时间:2012-08-08 06:25:11

标签: java algorithm

这是一个采访问题:

查找整数数组中可能存在的最大差异,以便较小的整数出现在数组的前面。

约束: 数字不是唯一的。 范围是java的整数范围。 (或任何其他语言)

示例:

输入1:{1,100,2,105,-10,30,100}

最大差异在-10到100之间 - > 110(此处-10表示第5个索引,100表示​​第7个索引)

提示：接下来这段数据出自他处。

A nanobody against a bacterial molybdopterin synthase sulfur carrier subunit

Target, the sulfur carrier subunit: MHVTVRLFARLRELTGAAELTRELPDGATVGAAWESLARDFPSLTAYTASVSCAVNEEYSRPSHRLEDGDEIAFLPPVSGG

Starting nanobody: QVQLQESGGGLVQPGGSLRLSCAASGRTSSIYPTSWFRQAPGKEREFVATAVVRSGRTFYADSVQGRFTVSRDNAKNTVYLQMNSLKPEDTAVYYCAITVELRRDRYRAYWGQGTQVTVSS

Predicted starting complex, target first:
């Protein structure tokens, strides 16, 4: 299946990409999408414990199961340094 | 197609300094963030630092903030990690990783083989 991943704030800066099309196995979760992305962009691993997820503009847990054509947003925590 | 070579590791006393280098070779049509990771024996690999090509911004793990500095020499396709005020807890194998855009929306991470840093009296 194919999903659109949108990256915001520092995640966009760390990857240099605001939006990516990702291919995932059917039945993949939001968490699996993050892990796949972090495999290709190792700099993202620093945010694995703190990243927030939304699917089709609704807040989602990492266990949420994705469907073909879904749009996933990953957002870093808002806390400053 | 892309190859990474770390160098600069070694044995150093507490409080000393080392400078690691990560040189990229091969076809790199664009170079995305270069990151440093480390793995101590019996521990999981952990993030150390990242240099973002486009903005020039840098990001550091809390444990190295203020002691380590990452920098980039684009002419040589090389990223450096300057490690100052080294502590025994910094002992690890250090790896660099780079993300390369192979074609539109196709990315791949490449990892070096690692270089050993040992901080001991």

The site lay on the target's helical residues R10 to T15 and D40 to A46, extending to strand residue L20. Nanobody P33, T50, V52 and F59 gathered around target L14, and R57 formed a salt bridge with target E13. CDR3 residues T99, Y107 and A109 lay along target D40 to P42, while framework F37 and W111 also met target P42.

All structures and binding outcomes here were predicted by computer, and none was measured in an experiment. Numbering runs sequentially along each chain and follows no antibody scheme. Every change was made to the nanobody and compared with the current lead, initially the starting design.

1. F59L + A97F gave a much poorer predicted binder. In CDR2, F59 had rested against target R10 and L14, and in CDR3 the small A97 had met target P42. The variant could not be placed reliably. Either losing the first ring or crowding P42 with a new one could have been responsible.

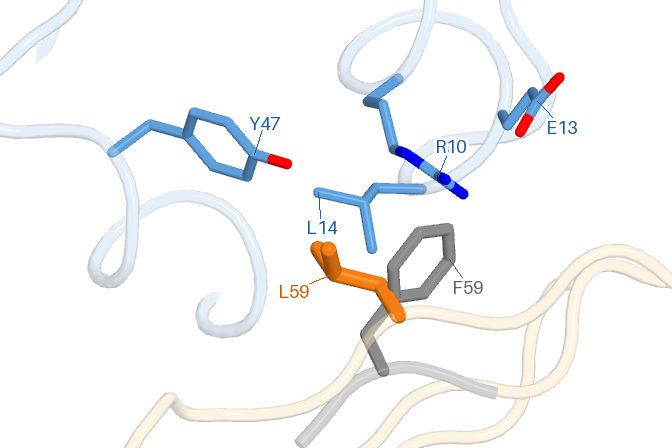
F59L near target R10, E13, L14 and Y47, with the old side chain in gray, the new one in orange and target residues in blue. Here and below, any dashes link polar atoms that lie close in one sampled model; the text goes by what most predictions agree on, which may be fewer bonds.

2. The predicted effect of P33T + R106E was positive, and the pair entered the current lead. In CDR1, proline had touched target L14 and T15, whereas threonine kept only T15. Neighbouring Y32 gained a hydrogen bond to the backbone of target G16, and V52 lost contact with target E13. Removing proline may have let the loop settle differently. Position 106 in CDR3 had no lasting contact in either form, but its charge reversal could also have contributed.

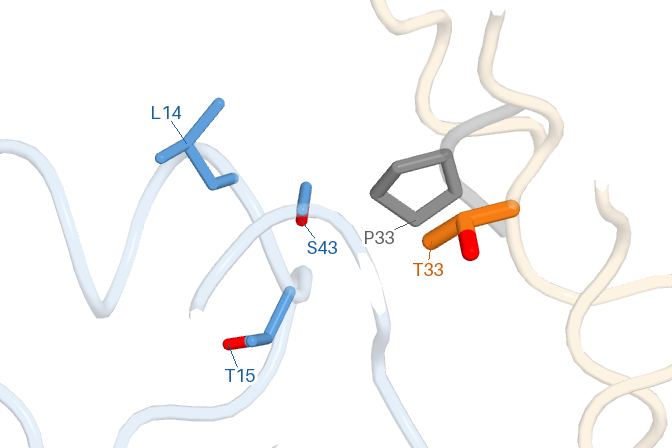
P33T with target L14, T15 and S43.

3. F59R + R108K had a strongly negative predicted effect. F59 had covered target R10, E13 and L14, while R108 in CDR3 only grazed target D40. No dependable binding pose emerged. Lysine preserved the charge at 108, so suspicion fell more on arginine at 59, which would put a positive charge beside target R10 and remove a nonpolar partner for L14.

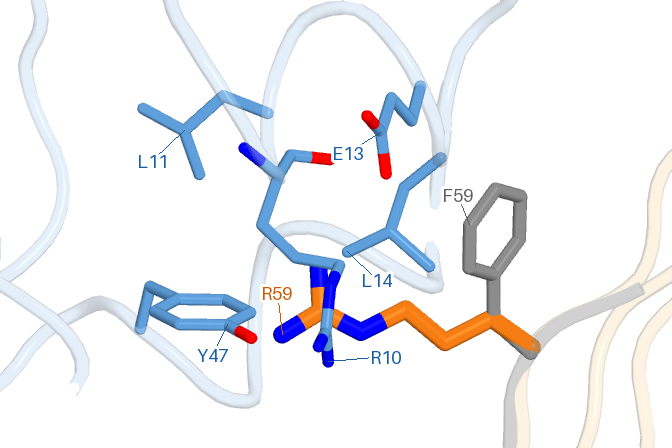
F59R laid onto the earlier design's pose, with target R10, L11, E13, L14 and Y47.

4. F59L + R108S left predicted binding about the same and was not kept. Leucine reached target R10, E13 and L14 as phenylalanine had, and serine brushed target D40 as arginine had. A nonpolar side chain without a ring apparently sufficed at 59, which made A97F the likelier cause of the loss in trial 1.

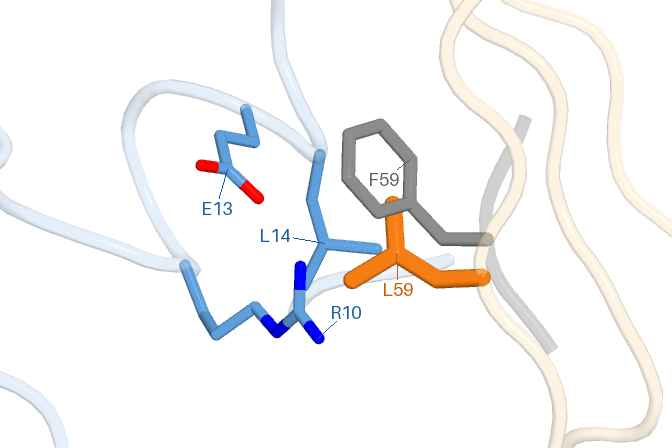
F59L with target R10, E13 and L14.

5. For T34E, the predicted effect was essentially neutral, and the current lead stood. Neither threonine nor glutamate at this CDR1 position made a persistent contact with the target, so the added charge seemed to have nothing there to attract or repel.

输入2:{1,100,2,105,-10,30,80}

最大差异在1到105之间 - > 104(这里1是第1指数,105是第4指数)

可能的解决方案:

一种方法是检查所有可能的差异,并跟踪迄今为止发现的最大差异O(n ^ 2)复杂度。

这可以在比O(n ^ 2)时间更好的时间内完成吗?

11 个答案:

答案 0 :(得分:11)

Dhandeep的算法很好,Vivek将代码转换为Java工作! 此外,我们还可以正常扫描阵列而不是反向扫描:

int seed[] = {1, 100, 2, 105, -10, 30, 100};
int maxDiff=Integer.MIN_VALUE, minNumber = Integer.MAX_VALUE;

for (int i = 0; i < seed.length ; i++){
    if(minNumber > seed[i]) 
       minNumber = seed[i];

    maxDiff = Math.max(maxDiff, (seed[i]-minNumber));
}
System.out.println(maxDiff);

答案 1 :(得分:10)

从最后一个元素开始向后移动。记住迄今为止发生的最大元素。 对于每个元素从最大值中减去并存储在相应位置。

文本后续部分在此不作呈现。